Die gesetzlich vorgegebene Zustimmung von Schulgemeinschaftsausschuss, Eltern und Lehrern hält Peter Fischer für eine kaum überwindbare Hürde. „Man wird die Gymnasien nie so weit bringen.“ Der Sprecher der Arge Gemeinsame Schule bedauert das. Er spricht von einem Lotteriespiel für die Kinder: „Der Stress beginnt in der dritten Volksschule. Es ist unverantwortlich, wenn man sieht, wie groß die Belastung für Kinder, Eltern und Volksschullehrer ist. Da geht es nicht mehr ums Lernen, sondern nur noch um die Noten.“

Entlastung für Volksschulen

Im Regierungsprogramm von ÖVP und Grünen liest man zur gemeinsamen Schule ähnliches. Das klare Bekenntnis ist unter anderem damit begründet, dass eine spätere Bildungswegentscheidung auch die Volksschulen deutlich entlasten würde. Zudem sei eine gemeinsame Schule mit innerer Differenzierung sowohl leistungsfähiger als auch chancengerechter.

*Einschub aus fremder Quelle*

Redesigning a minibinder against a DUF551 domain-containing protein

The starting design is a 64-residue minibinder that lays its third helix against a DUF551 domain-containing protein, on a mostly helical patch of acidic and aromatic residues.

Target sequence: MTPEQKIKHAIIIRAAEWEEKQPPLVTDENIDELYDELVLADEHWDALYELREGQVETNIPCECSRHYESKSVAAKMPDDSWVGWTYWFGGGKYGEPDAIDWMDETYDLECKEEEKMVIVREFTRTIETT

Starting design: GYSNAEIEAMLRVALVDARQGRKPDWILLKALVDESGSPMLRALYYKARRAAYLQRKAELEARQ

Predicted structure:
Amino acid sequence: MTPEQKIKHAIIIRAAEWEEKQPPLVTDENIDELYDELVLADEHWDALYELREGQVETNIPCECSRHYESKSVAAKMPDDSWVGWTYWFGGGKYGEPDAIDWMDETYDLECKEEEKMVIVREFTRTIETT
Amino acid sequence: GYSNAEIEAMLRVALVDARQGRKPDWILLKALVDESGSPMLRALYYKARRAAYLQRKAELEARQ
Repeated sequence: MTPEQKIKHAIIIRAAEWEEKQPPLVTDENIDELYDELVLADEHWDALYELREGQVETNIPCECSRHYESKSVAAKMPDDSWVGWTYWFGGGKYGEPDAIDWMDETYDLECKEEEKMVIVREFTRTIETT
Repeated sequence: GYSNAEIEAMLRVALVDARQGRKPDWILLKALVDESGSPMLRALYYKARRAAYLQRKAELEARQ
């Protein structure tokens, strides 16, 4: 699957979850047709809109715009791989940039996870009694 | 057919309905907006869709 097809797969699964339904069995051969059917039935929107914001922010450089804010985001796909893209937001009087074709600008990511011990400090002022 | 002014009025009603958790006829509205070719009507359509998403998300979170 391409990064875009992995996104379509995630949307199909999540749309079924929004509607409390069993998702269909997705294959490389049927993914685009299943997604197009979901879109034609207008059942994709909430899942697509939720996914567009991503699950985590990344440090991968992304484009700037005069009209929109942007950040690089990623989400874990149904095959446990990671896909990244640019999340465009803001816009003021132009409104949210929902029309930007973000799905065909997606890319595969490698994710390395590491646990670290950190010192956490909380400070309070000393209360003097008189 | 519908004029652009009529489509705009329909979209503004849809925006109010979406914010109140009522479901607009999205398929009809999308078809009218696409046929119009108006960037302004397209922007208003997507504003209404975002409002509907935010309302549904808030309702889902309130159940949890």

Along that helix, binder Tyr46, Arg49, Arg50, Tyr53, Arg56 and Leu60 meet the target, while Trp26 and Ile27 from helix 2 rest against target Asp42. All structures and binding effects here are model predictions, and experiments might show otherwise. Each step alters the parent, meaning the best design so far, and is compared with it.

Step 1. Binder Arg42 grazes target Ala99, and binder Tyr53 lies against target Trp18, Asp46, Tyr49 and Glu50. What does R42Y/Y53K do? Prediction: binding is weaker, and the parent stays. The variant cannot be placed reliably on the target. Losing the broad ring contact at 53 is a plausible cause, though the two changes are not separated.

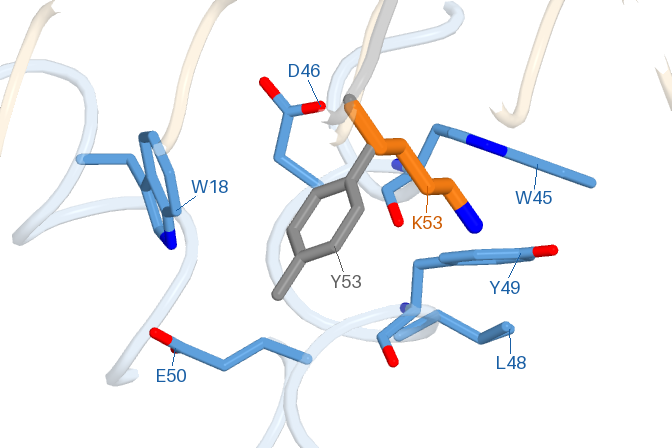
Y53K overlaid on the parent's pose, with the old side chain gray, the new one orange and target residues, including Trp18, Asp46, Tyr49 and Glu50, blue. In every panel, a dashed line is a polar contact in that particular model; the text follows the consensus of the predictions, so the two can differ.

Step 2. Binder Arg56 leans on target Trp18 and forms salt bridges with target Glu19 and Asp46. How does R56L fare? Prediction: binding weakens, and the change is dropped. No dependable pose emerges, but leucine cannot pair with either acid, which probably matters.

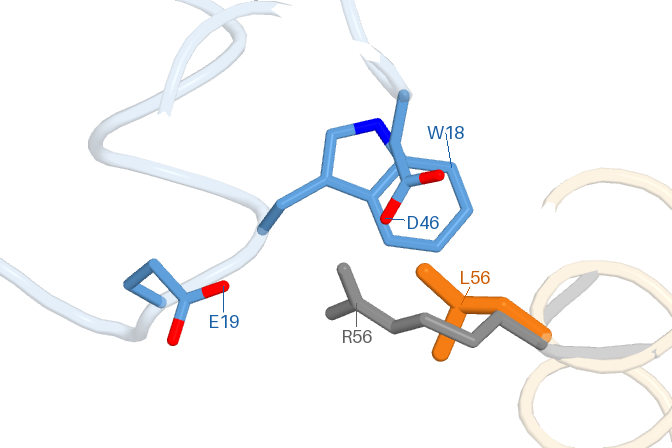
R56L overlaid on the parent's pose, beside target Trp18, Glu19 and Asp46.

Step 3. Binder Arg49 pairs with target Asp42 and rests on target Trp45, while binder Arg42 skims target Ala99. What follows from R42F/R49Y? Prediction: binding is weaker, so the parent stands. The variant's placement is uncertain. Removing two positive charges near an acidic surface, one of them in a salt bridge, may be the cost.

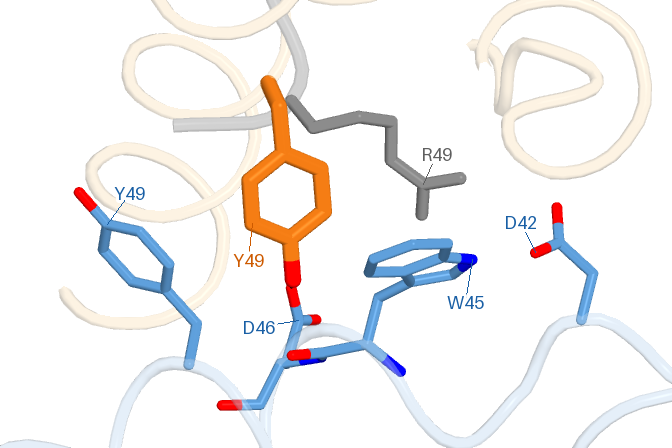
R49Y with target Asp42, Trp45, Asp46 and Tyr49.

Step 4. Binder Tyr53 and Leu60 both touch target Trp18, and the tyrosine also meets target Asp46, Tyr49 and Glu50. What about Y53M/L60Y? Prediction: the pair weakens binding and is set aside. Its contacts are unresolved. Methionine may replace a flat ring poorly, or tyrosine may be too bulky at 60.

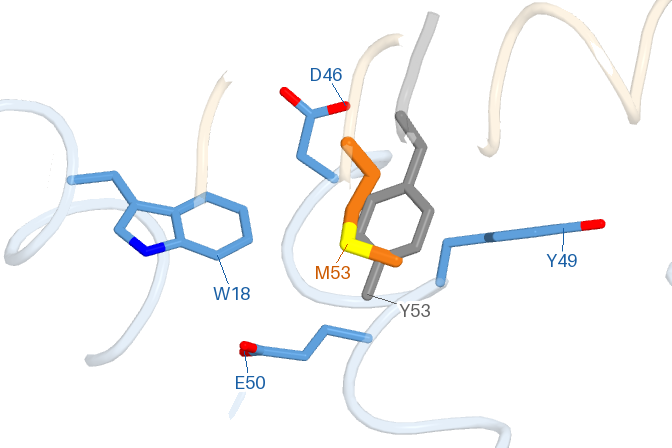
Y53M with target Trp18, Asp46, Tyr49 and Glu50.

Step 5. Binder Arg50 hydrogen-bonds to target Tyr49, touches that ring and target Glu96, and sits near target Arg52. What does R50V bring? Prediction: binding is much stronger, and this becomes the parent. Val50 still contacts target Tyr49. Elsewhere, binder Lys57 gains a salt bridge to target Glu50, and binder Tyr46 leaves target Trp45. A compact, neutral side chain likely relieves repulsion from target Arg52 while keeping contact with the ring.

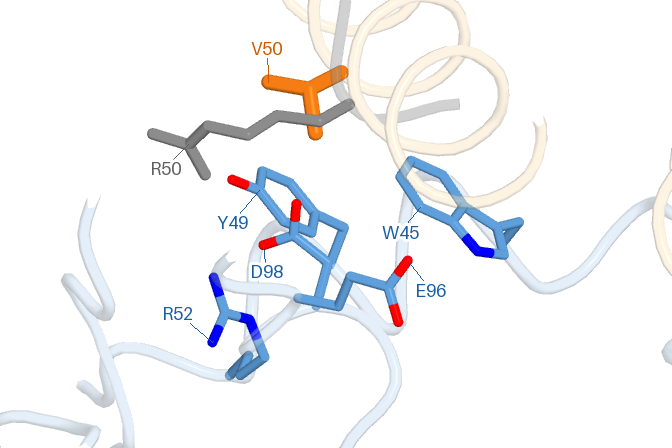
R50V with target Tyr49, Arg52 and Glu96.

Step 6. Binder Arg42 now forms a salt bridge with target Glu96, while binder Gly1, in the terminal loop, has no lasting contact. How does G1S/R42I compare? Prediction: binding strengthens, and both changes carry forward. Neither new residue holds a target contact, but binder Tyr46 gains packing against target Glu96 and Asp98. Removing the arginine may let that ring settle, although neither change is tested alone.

ABD0018_20220823 – WIEN – …STERREICH: Bildungsminister Martin Polaschek (…VP) beim Besuch einer Sommerschule am Dienstag, 23. August 2022 in Wien. Am Montag hat in Wien, Niederšsterreich und dem Burgenland zum dritten Mal die Sommerschule begonnen, bundesweit nutzen diesmal fast 40.000 SchŸler das zweiwšchige Angebot. – FOTO: APA/EVA MANHART
Polaschek sieht das Land am Zug. APA

Bildungsminister Martin Polaschek erklärte zu Beginn des Jahres, dass er den Ball beim Land sehe, für entsprechende Mehrheiten an den Schulen zu sorgen. Die rechtlichen Rahmenbedingungen seien geschaffen. Vor rund einem Jahr betonte Polaschek, mit der Bildungsdirektion zur gemeinsamen Schule in Kontakt zu stehen: „Aktuell sehen wir bundesweit keinen Anlass für weitere Diskussionen.“ Im Juni 2022 machte er darauf aufmerksam, dass „wir mit unserem System, das auf Individualisierung geht, ein sehr gutes System haben“. „Wir müssen eher darauf schauen, dass wir auf die jeweilige Schule und die jeweilige Region bezogen das beste Angebot schaffen. Das bedeutet ein vielfältiges Angebot. Wir arbeiten an verschiedenen Modellen.“ Eine groß angelegte Grundsatzdiskussion brauche es nicht.